Exercise material:
* * * * * * * * *

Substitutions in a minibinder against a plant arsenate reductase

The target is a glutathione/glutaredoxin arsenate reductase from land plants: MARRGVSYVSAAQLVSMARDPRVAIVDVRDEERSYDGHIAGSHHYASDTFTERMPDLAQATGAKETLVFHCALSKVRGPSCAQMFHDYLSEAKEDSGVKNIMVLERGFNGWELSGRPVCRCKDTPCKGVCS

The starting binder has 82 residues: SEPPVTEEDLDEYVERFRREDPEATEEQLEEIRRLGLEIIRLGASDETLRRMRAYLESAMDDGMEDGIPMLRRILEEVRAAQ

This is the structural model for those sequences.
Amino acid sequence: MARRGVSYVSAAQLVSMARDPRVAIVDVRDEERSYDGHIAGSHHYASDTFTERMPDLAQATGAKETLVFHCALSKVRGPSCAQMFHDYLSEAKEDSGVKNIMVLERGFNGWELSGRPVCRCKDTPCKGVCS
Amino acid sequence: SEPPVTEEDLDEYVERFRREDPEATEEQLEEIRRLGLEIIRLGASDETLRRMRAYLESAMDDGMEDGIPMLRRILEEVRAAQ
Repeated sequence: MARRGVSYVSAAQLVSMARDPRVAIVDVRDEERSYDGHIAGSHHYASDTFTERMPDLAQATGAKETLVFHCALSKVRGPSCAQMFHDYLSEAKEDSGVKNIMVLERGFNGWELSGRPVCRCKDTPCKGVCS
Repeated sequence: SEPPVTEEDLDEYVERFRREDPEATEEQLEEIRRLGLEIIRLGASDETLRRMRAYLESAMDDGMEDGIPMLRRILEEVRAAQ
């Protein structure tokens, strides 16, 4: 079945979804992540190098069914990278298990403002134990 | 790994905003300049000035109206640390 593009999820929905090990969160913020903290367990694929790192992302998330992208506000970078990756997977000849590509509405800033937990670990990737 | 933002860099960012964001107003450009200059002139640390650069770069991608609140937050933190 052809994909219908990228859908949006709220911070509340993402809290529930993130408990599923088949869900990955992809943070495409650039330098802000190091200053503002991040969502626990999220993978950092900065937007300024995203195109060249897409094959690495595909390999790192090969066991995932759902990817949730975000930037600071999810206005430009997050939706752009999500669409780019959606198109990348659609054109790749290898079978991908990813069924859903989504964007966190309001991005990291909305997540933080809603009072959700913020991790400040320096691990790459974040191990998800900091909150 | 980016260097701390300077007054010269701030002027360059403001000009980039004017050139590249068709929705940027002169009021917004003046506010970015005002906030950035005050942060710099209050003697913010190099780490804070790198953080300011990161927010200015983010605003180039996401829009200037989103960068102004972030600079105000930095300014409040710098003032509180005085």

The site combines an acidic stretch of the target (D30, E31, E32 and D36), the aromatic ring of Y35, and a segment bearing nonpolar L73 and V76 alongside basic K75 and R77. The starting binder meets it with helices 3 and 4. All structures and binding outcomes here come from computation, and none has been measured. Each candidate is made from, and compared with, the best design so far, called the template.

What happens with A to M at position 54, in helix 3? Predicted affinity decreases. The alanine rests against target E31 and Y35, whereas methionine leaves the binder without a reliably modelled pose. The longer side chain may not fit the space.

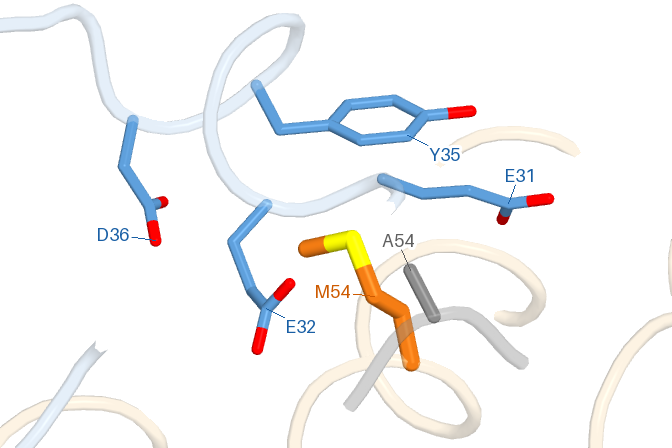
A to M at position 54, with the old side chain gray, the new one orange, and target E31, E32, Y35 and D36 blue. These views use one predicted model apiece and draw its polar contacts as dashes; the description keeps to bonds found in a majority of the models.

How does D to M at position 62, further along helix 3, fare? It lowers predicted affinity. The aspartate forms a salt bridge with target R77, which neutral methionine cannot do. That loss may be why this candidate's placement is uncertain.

* * * * * * * * *

Directions: Check each line of the entries for "affinity" and copy those that have it.

Your response:
What happens with A to M at position 54, in helix 3? Predicted affinity decreases. The alanine rests against target E31 and Y35, whereas methionine leaves the binder without a reliably modelled pose. The longer side chain may not fit the space.
How does D to M at position 62, further along helix 3, fare? It lowers predicted affinity. The aspartate forms a salt bridge with target R77, which neutral methionine cannot do. That loss may be why this candidate's placement is uncertain.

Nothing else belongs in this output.